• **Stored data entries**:

__________________________________________________

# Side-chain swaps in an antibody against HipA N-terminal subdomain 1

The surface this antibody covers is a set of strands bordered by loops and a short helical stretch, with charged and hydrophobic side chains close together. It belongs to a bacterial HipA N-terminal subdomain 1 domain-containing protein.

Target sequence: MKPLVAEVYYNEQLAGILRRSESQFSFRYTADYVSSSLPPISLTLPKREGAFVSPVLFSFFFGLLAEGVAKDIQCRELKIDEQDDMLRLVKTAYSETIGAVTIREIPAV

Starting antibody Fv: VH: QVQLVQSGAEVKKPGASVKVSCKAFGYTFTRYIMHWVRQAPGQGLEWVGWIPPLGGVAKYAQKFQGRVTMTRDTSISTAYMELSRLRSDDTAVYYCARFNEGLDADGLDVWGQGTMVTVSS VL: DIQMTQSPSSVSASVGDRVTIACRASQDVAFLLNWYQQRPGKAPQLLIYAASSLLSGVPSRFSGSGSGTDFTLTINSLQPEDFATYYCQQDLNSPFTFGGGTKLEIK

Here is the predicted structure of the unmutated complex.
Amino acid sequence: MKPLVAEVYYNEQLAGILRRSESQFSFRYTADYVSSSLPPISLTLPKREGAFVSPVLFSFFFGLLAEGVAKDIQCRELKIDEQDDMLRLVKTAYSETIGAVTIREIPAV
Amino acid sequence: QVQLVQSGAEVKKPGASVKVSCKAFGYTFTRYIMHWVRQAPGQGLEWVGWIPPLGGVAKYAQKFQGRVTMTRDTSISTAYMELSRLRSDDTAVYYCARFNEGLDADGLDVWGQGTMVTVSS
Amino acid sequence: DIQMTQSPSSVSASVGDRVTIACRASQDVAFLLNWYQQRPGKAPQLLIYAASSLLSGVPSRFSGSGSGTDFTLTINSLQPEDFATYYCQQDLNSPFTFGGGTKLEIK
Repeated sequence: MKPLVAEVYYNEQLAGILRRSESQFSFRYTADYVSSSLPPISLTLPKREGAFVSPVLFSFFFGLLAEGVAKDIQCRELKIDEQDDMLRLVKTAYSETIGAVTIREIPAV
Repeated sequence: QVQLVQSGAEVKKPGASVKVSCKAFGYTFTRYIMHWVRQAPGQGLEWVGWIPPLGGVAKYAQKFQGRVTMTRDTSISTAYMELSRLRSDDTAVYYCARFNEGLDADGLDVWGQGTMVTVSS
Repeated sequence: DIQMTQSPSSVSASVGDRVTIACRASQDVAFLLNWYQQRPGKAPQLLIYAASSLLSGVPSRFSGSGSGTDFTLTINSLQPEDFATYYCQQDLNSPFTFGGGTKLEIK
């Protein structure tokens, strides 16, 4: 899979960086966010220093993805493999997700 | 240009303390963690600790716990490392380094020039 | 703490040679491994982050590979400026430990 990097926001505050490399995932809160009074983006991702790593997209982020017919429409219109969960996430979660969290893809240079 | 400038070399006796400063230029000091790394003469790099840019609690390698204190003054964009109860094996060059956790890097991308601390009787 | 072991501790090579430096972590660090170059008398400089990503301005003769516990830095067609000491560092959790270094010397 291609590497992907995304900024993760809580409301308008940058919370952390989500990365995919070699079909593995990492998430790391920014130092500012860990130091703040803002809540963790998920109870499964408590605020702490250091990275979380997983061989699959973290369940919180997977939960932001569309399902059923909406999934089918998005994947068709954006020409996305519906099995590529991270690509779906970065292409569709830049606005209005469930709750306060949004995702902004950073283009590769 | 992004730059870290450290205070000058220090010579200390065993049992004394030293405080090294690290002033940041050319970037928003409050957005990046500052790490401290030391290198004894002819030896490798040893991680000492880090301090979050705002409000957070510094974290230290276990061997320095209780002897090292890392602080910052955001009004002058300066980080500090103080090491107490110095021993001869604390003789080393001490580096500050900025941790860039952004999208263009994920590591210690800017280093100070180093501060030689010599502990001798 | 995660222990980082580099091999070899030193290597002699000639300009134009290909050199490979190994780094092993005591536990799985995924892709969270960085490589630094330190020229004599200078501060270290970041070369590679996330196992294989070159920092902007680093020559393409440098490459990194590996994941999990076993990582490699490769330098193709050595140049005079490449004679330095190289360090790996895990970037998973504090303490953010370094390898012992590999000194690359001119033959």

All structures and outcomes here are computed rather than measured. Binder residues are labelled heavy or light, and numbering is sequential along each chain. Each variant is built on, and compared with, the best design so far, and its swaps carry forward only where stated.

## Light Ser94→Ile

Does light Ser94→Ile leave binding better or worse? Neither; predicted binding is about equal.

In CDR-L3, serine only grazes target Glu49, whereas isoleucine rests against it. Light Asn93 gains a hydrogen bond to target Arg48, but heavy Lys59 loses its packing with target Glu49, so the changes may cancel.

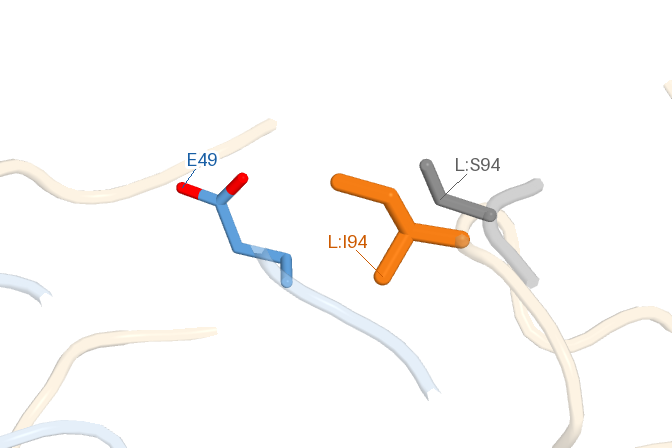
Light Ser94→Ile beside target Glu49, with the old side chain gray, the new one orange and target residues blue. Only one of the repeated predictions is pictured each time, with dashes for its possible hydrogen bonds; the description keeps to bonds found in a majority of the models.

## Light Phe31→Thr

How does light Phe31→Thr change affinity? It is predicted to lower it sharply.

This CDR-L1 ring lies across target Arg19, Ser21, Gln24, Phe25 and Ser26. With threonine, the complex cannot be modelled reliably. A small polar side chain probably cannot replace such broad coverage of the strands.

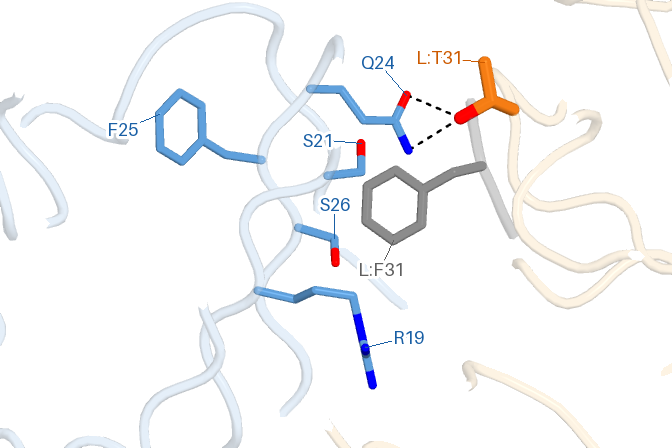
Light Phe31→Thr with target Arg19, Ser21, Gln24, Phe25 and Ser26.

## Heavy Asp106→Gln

__________________________________________________

• **Goal of the exercise**: Find the word "subdomain" in the data and copy out each line where it turns up.

• **Solution for this exercise**:
# Side-chain swaps in an antibody against HipA N-terminal subdomain 1
The surface this antibody covers is a set of strands bordered by loops and a short helical stretch, with charged and hydrophobic side chains close together. It belongs to a bacterial HipA N-terminal subdomain 1 domain-containing protein.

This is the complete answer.